**INSTRUCTIONS TO FOLLOW:**
In the entries below, find the line with "## 2. L15→F + S23→Q" and the line with "## 3. V14→A + S21→T + S26→D"; copy them and every line between them exactly, but not the pictures.

**DATA:**
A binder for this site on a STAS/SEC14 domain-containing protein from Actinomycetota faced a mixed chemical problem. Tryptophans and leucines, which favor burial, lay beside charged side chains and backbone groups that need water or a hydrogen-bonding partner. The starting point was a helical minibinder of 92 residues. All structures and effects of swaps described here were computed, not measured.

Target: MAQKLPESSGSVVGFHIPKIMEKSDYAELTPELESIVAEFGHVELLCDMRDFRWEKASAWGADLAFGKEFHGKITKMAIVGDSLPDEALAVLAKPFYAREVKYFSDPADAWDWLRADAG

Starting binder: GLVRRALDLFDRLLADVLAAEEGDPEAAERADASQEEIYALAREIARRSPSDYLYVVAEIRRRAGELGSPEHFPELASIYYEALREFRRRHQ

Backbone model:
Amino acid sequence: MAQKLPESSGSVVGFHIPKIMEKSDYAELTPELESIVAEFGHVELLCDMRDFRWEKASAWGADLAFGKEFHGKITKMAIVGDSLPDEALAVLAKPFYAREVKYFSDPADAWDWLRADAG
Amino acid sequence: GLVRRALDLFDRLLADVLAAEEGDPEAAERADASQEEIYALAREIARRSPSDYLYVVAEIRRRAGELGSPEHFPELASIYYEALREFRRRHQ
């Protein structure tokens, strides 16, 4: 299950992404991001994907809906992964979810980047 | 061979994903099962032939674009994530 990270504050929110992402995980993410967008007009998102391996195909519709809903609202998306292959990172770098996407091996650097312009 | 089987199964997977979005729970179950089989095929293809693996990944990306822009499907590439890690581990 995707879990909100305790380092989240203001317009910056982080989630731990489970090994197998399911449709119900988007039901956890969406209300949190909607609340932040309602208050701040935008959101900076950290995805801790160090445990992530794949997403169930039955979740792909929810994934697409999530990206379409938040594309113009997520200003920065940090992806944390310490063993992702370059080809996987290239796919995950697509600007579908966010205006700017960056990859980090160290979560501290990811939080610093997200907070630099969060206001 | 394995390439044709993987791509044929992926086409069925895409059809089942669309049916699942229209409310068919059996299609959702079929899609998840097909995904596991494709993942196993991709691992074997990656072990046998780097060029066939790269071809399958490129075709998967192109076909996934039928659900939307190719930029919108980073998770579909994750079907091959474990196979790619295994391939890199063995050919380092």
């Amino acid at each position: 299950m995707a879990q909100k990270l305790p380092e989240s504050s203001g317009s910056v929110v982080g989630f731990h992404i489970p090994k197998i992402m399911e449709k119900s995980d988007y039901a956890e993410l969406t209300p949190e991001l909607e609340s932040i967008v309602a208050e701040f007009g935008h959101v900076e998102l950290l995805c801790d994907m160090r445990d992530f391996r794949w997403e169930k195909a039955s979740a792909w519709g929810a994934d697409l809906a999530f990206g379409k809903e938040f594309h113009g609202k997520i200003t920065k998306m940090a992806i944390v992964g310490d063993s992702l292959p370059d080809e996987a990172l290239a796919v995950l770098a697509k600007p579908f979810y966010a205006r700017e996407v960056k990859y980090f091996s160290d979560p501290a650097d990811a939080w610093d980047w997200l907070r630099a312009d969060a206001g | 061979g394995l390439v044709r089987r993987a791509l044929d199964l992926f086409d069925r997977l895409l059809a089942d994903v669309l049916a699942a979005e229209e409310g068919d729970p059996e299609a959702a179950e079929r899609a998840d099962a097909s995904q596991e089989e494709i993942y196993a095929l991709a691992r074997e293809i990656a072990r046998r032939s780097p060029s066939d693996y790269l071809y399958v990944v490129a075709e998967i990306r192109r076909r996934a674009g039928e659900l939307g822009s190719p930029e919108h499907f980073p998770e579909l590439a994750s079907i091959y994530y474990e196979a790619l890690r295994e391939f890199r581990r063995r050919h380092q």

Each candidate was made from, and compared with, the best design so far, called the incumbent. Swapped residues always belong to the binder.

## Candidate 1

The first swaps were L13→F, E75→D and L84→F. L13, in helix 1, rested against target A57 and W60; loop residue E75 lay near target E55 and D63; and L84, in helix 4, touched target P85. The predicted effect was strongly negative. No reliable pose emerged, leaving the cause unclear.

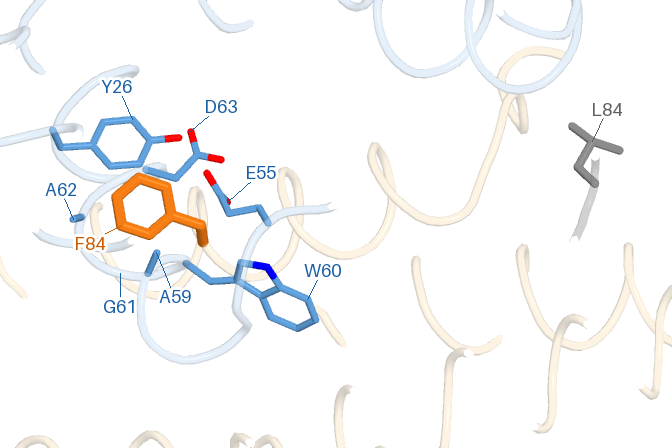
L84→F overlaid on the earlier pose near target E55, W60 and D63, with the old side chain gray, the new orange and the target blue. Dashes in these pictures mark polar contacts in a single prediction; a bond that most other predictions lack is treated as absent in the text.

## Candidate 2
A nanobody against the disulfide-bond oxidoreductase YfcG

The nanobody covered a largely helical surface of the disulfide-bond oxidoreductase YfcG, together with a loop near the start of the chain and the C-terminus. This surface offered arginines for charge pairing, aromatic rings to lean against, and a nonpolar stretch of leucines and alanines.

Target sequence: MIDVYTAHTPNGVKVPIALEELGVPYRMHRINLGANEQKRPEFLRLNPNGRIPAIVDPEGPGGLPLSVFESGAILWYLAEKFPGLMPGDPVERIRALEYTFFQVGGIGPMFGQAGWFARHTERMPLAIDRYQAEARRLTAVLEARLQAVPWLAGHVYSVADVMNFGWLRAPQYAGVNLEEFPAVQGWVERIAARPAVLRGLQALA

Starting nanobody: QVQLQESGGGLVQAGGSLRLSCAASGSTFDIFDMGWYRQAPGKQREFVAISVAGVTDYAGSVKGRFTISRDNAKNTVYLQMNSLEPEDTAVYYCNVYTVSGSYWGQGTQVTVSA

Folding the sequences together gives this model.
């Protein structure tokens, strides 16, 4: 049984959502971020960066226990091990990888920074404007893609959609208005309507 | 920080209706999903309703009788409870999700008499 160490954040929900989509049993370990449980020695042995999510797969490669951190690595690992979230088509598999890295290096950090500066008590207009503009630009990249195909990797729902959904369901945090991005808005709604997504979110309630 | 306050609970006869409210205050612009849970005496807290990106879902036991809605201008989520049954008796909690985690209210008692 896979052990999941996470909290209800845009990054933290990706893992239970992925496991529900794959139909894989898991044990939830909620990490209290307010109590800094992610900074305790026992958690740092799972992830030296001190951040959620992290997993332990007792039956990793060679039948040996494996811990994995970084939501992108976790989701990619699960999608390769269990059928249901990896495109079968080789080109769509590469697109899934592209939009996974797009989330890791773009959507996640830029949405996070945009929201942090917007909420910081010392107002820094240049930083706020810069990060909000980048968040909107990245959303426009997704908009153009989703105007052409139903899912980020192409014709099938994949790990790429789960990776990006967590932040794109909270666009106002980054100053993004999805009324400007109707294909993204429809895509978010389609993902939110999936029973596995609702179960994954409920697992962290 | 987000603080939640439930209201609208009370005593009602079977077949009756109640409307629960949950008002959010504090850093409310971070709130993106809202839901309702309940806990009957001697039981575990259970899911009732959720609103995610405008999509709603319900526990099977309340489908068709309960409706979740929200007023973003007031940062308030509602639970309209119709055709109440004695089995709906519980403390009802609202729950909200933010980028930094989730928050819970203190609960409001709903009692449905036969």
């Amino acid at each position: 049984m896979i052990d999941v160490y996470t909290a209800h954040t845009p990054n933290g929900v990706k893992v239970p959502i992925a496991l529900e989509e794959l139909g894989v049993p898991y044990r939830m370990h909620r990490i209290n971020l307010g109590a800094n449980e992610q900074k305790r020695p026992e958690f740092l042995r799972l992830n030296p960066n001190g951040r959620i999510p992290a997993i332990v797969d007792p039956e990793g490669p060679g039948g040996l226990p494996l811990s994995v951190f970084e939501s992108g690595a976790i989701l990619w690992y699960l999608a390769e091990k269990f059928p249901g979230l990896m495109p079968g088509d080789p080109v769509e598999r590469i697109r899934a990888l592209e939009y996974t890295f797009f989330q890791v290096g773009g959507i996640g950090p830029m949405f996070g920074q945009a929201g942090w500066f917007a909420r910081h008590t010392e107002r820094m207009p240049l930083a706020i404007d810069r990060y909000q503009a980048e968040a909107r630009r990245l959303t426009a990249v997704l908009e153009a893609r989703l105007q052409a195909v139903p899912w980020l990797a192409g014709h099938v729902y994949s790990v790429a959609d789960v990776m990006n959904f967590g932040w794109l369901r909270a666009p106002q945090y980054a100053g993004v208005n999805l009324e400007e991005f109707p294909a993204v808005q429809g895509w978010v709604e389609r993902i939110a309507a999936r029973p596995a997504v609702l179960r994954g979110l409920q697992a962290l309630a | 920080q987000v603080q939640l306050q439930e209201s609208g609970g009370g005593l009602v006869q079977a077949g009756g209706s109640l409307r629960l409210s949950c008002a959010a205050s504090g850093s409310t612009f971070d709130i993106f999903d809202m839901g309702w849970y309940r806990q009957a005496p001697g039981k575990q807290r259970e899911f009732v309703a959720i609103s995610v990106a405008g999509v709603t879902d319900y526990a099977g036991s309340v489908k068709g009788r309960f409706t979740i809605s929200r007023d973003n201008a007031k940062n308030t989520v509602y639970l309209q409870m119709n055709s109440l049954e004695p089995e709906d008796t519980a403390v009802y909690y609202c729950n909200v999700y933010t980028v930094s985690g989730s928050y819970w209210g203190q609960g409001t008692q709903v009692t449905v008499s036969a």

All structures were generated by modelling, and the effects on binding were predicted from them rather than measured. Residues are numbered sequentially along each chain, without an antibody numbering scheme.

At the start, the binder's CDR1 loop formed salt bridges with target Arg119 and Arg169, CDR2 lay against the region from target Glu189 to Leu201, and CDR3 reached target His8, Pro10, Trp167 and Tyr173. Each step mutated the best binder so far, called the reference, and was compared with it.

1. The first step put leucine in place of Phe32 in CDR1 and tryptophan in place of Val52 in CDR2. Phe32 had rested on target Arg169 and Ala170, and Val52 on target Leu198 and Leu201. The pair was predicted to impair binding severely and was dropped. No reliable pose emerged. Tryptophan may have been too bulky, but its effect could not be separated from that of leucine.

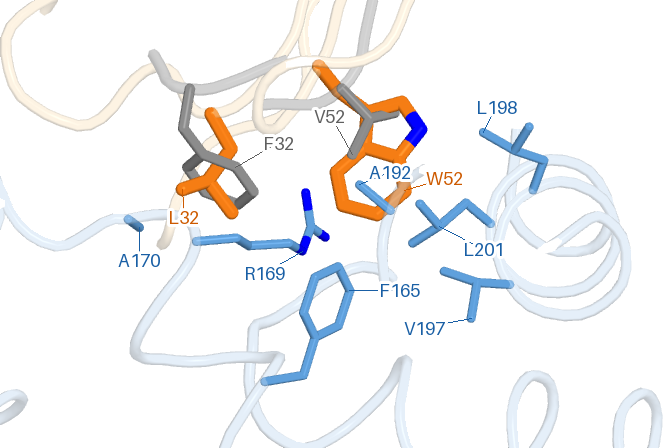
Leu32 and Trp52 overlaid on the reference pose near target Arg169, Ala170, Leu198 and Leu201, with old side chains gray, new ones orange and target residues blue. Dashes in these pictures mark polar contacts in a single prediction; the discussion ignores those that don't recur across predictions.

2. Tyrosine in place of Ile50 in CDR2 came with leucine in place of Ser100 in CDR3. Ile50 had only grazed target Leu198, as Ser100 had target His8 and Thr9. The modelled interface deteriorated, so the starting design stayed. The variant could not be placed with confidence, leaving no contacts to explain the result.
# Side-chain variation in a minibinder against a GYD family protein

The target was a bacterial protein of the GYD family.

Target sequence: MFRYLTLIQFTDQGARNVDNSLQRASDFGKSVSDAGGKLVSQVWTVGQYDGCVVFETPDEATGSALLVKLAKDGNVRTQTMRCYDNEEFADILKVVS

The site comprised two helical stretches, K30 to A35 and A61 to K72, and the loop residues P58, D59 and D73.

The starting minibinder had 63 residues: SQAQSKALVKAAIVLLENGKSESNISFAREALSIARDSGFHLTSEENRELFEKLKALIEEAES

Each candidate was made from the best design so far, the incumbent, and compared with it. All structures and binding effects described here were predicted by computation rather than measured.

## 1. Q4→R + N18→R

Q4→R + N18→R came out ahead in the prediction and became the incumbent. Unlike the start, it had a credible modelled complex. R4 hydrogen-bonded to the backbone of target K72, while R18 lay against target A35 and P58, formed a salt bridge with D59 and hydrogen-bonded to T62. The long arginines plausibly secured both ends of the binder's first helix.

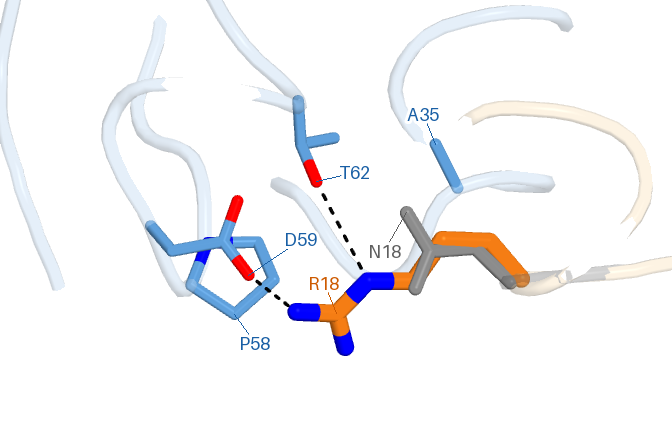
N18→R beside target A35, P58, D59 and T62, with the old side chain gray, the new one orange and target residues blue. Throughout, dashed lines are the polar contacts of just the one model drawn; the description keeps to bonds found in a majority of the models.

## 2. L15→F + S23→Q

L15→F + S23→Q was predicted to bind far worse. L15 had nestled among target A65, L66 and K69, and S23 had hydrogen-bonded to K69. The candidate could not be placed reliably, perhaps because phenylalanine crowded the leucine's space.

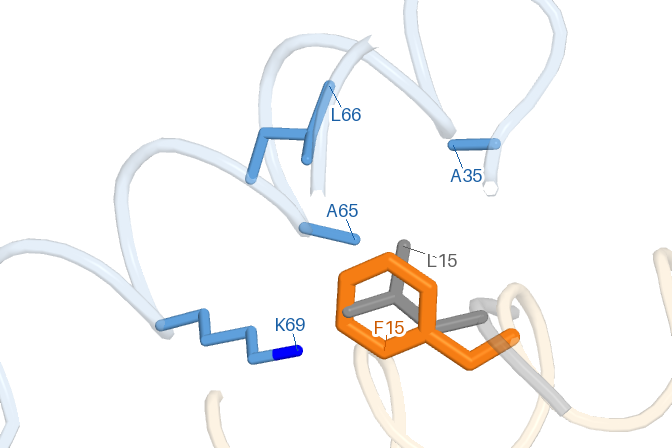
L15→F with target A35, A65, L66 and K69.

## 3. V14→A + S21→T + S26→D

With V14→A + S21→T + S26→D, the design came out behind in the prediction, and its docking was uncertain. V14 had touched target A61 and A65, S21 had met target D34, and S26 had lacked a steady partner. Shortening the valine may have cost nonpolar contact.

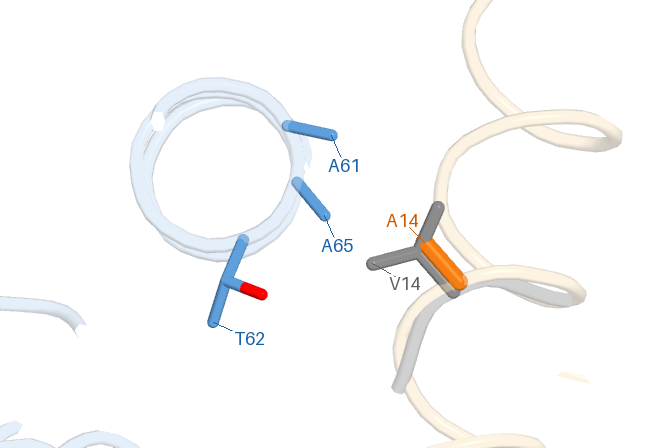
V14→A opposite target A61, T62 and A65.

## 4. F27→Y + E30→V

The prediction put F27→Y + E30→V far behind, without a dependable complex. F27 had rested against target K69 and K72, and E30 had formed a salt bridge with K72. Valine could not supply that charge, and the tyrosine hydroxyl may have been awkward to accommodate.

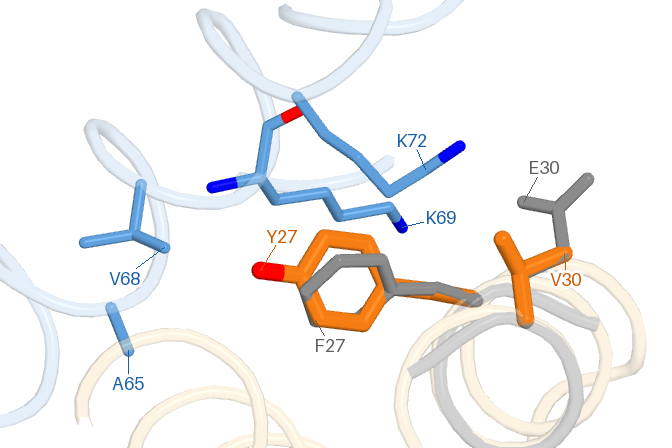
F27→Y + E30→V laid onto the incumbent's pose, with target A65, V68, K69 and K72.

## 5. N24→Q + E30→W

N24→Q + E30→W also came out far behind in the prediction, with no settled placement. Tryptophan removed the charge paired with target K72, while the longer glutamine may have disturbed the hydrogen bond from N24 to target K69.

**FINISHED TASK:**
## 2. L15→F + S23→Q

L15→F + S23→Q was predicted to bind far worse. L15 had nestled among target A65, L66 and K69, and S23 had hydrogen-bonded to K69. The candidate could not be placed reliably, perhaps because phenylalanine crowded the leucine's space.

L15→F with target A35, A65, L66 and K69.

## 3. V14→A + S21→T + S26→D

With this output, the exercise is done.